I believe the relationship between ideas and rhetoric poses the central challenge to the historian.   If a scientist makes a public statement in all apparent sincerity, we might say that that statement is reflective of the scientist’s ideas.  But this, of course, is problematic for a variety of reasons.

One, if a scientist is talking about their science, you lose their “tacit knowledge” right away; and as you head further out from a core group of colleagues, you shed the constricted set of rules that science must obey to be science, even while the scientist still has their work in mind in all its complexity.  Eventually, you get to the “inspirational” literature on science, which has all kinds of fascinating rules and memes relating to how science is talked about that, once again, have little to do with the original ideas.  (There’s a fantastic example presented at Physics and Physicists.  Also, the Periodic Table of Expertises presented by the SEE program in the sociology of science has some very interesting things to say here.)

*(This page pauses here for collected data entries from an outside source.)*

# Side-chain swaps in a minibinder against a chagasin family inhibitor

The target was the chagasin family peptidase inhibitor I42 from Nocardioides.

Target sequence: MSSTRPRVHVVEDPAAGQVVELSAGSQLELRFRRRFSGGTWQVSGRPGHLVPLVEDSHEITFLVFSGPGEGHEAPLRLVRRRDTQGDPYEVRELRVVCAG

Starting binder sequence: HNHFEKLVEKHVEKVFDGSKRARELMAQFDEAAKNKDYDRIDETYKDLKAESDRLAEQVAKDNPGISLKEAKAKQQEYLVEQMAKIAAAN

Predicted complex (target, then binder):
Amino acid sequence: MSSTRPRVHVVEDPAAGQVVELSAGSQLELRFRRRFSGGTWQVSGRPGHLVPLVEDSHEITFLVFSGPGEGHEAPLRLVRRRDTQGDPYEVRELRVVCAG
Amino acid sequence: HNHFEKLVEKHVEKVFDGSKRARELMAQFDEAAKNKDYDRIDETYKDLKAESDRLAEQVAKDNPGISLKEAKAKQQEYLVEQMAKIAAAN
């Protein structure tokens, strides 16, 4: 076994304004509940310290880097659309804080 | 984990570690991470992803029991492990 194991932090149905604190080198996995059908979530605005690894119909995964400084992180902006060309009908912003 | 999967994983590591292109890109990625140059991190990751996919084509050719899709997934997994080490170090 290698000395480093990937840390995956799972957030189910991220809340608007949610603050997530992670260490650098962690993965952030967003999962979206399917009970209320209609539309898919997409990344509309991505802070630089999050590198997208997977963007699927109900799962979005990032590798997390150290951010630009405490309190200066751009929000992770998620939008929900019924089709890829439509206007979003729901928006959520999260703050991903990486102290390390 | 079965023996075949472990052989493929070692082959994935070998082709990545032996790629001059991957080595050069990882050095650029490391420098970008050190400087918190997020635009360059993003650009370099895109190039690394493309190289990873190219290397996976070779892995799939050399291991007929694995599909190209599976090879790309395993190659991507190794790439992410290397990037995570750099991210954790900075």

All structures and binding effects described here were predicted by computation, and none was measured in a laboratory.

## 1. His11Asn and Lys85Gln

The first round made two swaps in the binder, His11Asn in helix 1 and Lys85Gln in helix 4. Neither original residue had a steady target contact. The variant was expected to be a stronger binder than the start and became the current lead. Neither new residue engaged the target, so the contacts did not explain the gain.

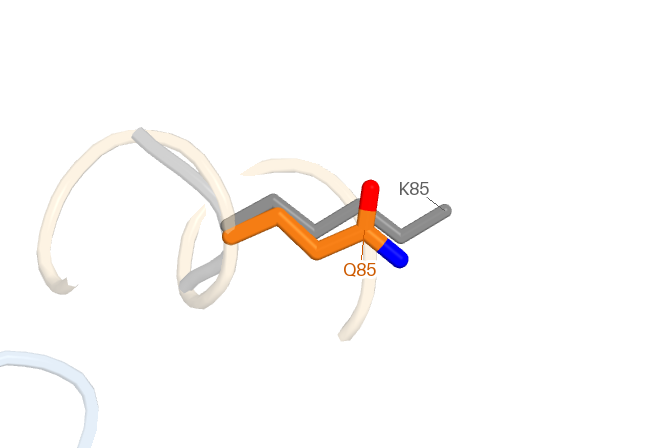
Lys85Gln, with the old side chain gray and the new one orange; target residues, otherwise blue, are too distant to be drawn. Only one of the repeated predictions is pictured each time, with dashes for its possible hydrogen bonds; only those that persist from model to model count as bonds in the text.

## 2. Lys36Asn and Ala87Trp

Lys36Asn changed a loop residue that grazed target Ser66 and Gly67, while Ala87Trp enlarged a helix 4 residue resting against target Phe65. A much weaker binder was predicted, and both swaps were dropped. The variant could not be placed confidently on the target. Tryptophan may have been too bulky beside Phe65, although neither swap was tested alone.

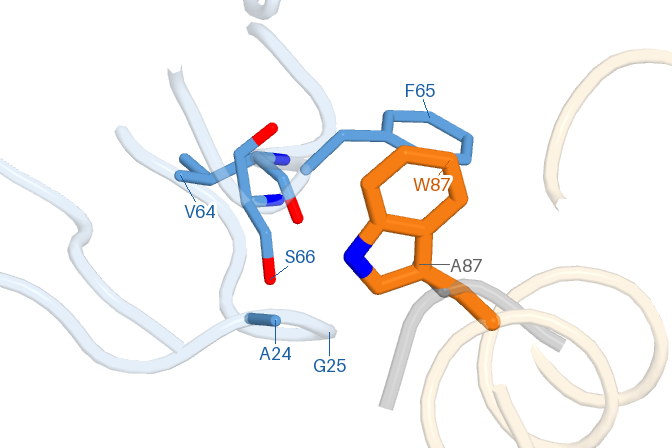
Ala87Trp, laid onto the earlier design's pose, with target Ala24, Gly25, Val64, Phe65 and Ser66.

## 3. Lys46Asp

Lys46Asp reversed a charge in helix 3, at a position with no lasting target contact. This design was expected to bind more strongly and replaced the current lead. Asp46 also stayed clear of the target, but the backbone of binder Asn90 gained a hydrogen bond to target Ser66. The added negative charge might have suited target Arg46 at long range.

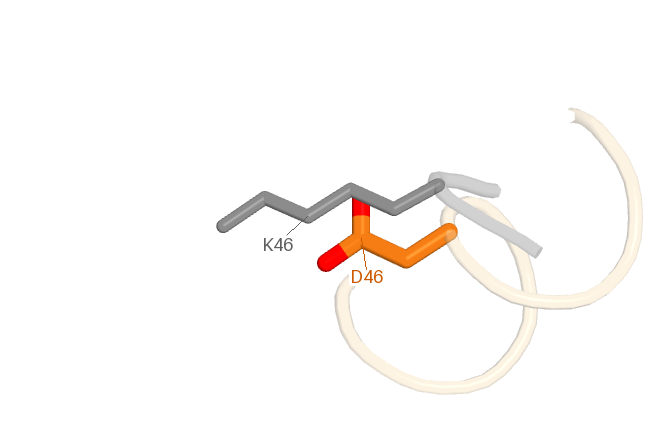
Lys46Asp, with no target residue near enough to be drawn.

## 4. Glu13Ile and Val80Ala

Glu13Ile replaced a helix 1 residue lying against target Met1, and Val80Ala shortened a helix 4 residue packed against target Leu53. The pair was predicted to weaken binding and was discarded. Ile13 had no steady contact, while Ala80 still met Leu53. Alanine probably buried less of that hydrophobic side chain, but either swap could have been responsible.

There is also the well-known problem of “Whig history”—failing to properly understand the contemporary meaning of words, historians may be inclined to ascribe modern or forward-reaching meaning to scientists’ rhetoric.  Devil begone!

Michel Foucault, idea man
Michel Foucault, idea man

Then there is the possibility that there is a significant disparity between ideas and their articulation, or that the most important ideas might never be articulated.  In his essay, “What is an Author?”, Michael Foucault pointedly warned about locating an individual’s definite ideas in their texts.  Foucault was also, of course, best known for reading ideas in practices rather than in rhetoric: traditions, mores, the architecture of public institutions, the structure and features of arguments, and so forth.  His strategy implies a good definition of an idea: it is something that causes events, decisions, and statements to make sense to the witness of the event or the maker of a decision or statement.

But, of course, we are still interested in what people have had to say.  We can ascribe a more satisfying meaning to actors’ statements if, assuming sincerity, we make them accord with their other statements, their recommendations for action, and their actual actions insofar as those actions can be verified.  (Actions speak louder than words.)  We might find, for instance, that enemies making contradictory statements actually held fairly similar ideas, and that their differences might have been limited to their desire to emphasize certain points or that their anxieties caused them to be suspicious of their enemies’ agenda despite the possibility of a charitable reading of their rhetoric.

If this is the case, it is to the historian’s benefit not only to report on the battles between enemies, but to offer an explication of the sides’ ideas extricated from the distorting effects of the battle (insofar as it is possible).  Occasionally offering a charitable reading to present an “undistorted” view can be controversial, say if the historian finds the position held to be objectionable; nevertheless, I think the professional imperative to uncover ideas as a path to coherent history should trump the possibility of being accused of offering an apologia.

I realize I’m not being very concrete at the moment (and rarely am in these “methods” posts), but this will offer a good reference to refer back to once we have a chance to deploy these ideas in specific situations.